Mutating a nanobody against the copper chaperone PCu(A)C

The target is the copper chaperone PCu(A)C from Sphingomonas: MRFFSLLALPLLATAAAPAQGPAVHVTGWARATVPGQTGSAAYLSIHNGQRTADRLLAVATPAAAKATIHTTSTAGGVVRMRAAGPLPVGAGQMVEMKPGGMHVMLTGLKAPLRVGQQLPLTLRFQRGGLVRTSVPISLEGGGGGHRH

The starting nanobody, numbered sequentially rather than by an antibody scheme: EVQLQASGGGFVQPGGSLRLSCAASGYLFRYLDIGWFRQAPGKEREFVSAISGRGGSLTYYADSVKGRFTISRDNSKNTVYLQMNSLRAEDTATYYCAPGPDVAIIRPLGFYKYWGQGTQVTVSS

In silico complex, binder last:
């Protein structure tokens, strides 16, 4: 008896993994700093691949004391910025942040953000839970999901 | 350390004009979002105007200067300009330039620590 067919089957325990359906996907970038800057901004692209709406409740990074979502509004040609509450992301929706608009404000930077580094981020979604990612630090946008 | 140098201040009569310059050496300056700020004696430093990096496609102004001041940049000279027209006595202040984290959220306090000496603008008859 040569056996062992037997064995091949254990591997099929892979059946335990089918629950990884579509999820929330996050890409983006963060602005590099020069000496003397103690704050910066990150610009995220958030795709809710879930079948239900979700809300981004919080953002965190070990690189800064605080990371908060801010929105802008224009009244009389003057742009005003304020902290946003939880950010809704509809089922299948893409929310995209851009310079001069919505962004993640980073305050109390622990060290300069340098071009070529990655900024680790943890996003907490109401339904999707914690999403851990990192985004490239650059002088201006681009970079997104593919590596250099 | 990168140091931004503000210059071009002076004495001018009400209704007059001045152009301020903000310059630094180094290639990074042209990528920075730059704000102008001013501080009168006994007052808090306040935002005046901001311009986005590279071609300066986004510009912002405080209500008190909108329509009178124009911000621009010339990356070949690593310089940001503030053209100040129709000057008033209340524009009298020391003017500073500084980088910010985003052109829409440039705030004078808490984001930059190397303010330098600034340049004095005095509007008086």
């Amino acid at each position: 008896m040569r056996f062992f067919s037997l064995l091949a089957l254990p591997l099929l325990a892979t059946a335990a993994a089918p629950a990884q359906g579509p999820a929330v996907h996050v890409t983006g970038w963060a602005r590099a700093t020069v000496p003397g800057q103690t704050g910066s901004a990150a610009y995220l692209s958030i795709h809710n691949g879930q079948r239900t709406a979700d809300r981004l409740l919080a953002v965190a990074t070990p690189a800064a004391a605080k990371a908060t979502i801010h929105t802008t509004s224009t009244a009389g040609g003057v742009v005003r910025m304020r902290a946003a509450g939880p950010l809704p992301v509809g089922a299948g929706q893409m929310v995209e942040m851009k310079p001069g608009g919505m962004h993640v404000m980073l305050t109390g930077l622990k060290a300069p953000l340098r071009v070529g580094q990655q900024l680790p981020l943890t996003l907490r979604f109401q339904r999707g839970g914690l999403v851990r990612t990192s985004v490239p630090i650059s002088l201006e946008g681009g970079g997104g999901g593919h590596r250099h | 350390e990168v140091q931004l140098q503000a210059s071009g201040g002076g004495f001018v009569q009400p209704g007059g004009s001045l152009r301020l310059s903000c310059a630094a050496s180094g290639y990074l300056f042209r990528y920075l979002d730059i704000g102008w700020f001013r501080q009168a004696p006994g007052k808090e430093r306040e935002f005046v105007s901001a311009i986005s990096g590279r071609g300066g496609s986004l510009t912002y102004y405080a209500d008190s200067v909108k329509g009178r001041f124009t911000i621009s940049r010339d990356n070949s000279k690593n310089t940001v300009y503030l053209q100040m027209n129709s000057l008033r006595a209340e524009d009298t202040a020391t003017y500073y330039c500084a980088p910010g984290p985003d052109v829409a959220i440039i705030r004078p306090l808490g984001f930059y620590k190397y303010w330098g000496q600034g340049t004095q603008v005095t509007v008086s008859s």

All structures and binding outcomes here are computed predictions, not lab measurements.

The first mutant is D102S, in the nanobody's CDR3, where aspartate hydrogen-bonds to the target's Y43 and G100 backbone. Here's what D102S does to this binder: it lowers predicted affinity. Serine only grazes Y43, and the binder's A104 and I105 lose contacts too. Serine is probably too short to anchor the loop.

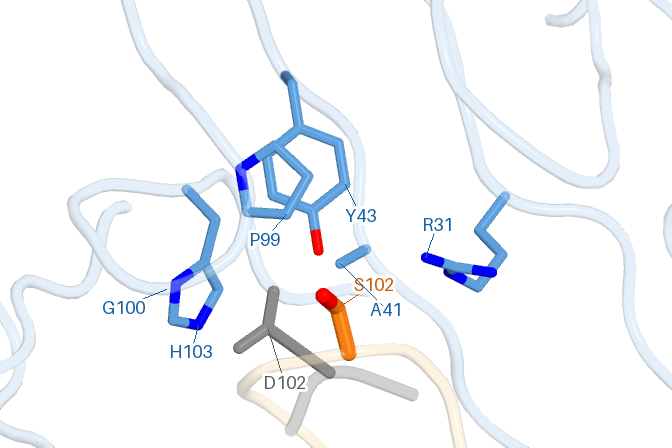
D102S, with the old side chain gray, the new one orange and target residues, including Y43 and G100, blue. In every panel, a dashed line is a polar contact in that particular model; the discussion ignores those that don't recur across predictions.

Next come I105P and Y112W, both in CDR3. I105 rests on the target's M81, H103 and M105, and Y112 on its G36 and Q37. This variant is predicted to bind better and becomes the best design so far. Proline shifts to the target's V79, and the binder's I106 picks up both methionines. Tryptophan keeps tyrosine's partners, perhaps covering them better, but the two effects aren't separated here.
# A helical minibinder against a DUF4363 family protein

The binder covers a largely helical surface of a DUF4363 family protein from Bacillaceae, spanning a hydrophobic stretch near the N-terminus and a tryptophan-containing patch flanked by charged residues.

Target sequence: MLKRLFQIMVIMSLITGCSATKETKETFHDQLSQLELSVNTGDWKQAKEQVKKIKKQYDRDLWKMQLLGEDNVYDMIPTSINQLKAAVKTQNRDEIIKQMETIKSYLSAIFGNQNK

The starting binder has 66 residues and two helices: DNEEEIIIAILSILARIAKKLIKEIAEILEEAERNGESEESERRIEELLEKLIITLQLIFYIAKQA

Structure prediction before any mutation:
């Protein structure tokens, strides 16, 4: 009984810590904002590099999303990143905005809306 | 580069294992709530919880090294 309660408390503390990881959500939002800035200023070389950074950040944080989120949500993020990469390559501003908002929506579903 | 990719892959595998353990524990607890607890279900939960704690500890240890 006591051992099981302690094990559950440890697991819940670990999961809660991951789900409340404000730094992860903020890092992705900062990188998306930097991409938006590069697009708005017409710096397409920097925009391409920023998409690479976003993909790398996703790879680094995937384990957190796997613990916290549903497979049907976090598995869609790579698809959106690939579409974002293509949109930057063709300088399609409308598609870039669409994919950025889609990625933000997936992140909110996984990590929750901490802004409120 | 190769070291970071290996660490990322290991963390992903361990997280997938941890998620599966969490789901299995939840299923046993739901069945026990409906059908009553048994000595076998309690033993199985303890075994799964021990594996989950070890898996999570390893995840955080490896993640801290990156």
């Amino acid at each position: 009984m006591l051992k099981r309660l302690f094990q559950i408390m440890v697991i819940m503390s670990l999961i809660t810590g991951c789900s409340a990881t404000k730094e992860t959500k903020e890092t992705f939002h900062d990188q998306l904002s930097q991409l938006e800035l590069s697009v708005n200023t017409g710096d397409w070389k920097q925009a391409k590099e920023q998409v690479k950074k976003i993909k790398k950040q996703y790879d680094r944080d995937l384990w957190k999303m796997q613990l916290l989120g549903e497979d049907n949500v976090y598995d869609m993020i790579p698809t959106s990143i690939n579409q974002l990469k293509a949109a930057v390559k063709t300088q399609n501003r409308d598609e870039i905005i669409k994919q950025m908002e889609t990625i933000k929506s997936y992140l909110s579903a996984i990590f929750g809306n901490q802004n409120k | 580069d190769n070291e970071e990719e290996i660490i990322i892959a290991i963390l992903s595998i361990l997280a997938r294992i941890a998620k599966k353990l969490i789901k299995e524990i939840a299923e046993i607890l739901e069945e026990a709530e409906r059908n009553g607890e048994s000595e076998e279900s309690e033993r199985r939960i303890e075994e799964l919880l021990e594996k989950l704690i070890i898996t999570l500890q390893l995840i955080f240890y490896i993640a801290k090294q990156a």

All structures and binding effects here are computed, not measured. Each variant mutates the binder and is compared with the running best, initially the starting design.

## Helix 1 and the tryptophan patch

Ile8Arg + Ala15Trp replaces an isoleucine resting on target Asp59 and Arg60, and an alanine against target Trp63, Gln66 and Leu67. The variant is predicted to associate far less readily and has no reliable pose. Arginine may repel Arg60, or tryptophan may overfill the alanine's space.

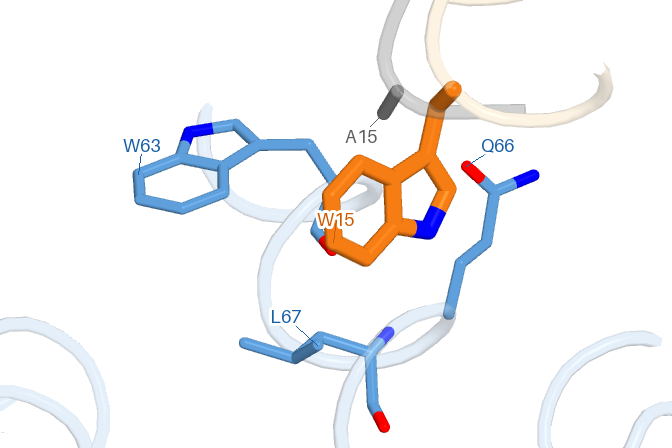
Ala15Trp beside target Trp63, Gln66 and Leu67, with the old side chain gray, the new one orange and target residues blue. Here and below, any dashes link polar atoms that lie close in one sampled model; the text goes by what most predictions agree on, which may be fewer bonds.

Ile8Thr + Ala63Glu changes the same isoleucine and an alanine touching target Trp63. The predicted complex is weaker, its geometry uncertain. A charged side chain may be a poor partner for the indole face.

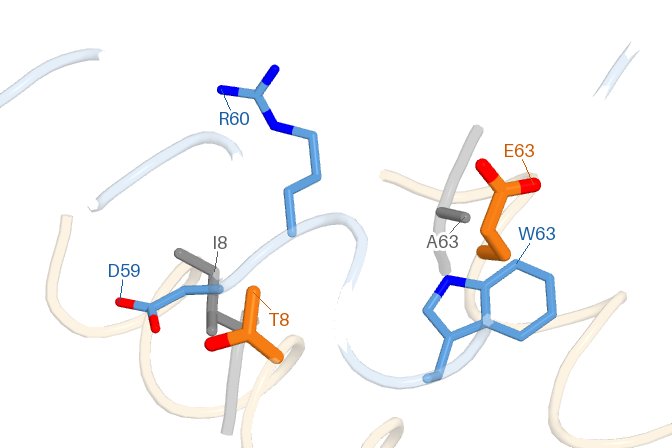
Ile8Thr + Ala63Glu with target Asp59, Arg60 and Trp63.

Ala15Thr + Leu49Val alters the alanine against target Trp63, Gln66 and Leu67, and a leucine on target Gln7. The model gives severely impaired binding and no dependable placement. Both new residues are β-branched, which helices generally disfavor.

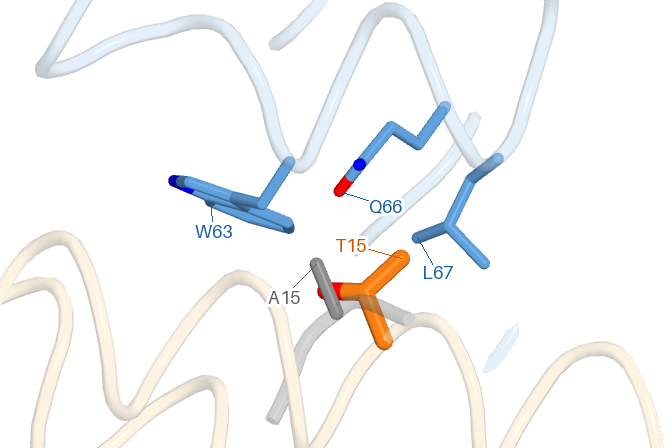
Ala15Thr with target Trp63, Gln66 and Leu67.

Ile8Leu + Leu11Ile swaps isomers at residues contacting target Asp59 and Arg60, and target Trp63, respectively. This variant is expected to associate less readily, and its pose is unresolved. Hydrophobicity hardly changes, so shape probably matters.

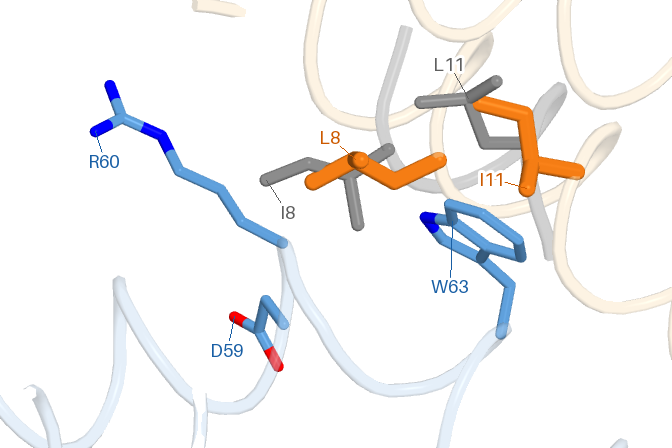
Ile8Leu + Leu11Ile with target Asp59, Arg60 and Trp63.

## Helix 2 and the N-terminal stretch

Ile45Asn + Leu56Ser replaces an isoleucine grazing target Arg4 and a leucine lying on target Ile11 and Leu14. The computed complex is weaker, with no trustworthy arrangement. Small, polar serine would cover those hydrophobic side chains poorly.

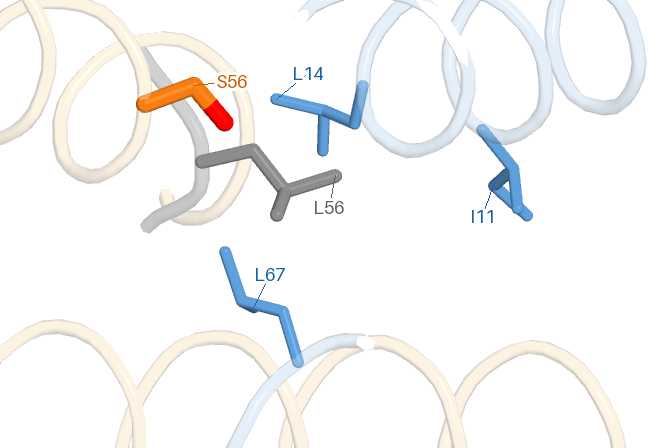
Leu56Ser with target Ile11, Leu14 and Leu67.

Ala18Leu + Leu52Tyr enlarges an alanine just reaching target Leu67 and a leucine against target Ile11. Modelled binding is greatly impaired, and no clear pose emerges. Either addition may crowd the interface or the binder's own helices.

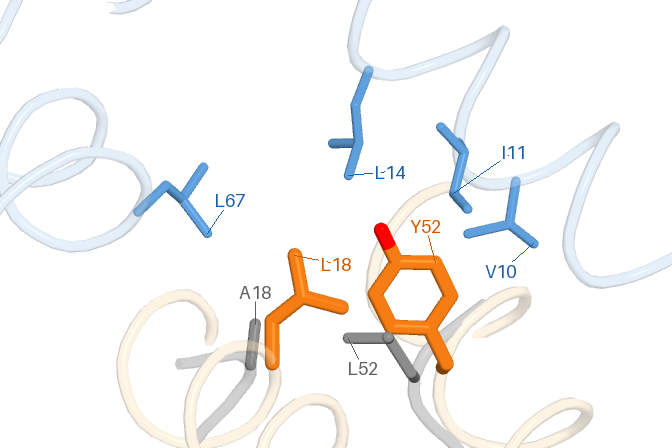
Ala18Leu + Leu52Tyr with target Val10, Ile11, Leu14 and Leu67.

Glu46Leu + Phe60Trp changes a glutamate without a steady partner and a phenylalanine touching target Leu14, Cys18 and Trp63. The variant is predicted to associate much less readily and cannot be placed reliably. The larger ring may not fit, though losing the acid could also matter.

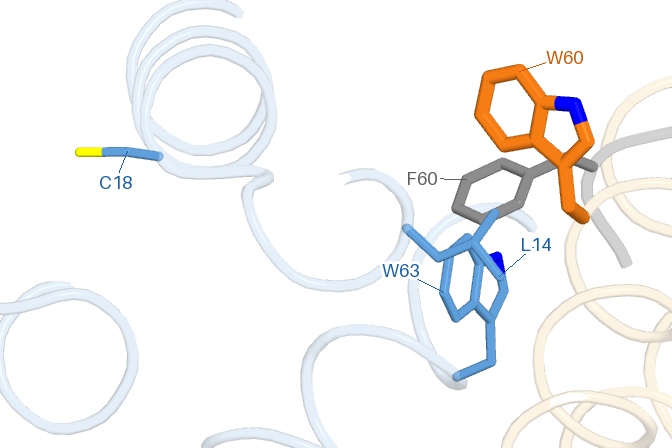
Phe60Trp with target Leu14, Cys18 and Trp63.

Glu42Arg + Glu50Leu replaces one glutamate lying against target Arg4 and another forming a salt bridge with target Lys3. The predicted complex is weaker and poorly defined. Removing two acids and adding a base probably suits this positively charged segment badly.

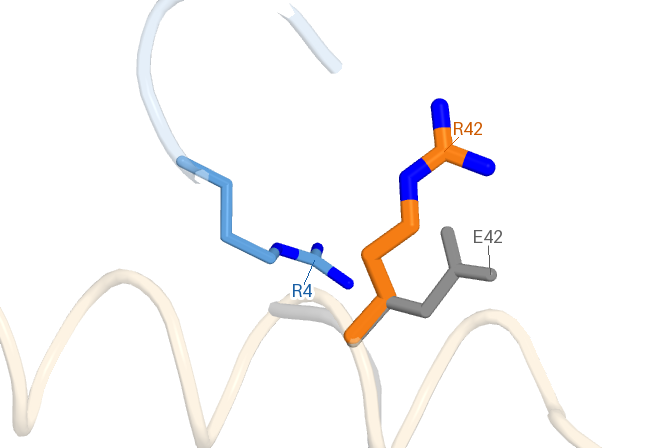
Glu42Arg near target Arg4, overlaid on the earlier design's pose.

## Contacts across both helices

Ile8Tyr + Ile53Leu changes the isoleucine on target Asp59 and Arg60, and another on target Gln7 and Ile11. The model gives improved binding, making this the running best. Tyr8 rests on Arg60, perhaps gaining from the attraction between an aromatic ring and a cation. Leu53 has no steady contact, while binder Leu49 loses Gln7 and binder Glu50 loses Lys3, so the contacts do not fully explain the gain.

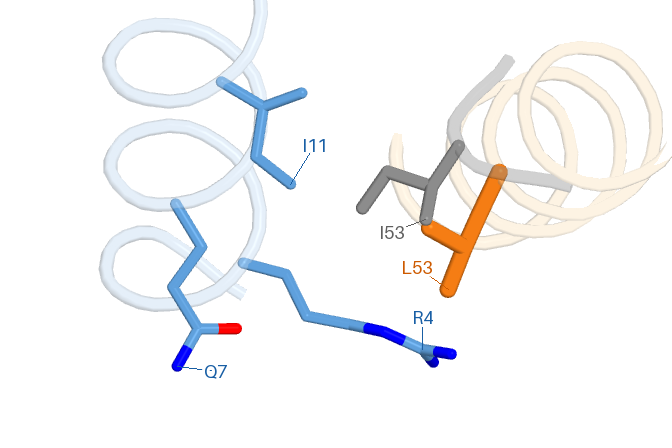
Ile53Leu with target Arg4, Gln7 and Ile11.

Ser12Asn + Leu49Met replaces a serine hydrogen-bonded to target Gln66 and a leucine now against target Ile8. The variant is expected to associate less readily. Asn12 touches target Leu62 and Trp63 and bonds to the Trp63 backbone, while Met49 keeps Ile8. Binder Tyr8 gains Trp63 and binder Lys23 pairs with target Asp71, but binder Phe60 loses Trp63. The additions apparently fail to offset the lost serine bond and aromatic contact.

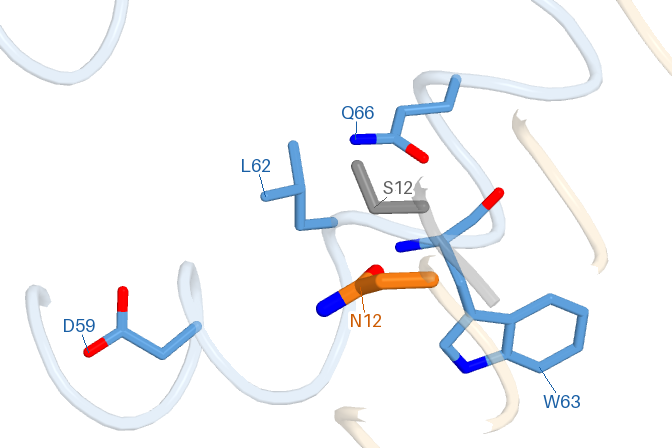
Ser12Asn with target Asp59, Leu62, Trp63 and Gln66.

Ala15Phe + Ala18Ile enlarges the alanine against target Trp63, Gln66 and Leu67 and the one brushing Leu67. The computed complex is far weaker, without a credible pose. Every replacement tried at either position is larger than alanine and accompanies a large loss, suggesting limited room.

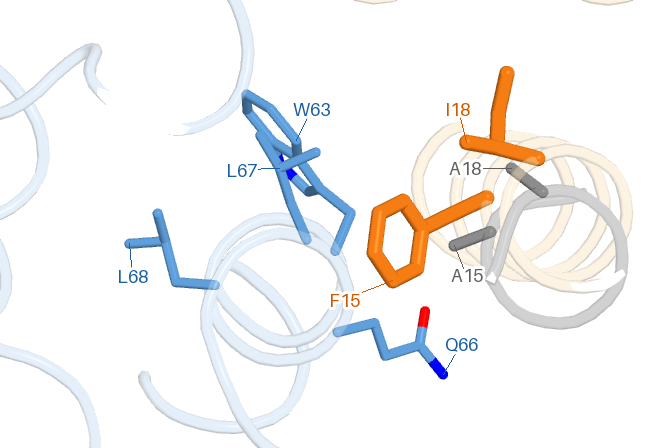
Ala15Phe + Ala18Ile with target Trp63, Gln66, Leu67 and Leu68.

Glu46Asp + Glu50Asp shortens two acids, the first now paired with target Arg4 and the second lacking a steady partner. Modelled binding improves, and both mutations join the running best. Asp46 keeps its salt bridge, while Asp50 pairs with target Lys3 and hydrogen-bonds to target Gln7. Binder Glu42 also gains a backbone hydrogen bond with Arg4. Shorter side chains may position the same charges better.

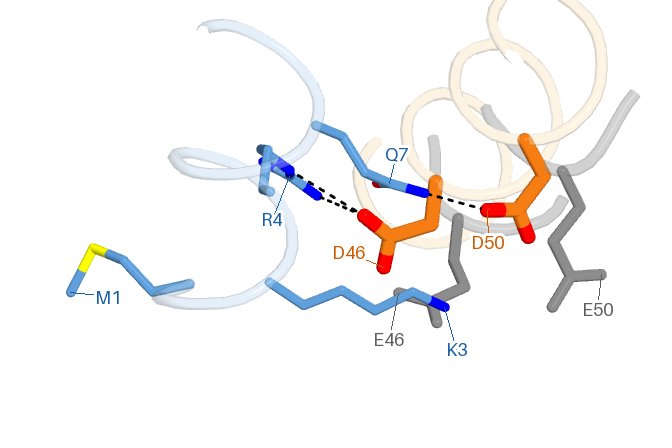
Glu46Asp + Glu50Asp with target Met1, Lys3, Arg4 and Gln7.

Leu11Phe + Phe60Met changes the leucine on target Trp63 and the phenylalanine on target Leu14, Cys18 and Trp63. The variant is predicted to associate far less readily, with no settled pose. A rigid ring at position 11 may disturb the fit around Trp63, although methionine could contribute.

WORK REQUIRED:
Only the lines above starting at the one containing "The starting nanobody, numbered" and ending at the one containing "In silico complex, binder", both included, are to be returned, exactly as they read.

SOLUTION TO THE EXERCISE:
The starting nanobody, numbered sequentially rather than by an antibody scheme: EVQLQASGGGFVQPGGSLRLSCAASGYLFRYLDIGWFRQAPGKEREFVSAISGRGGSLTYYADSVKGRFTISRDNSKNTVYLQMNSLRAEDTATYYCAPGPDVAIIRPLGFYKYWGQGTQVTVSS

In silico complex, binder last:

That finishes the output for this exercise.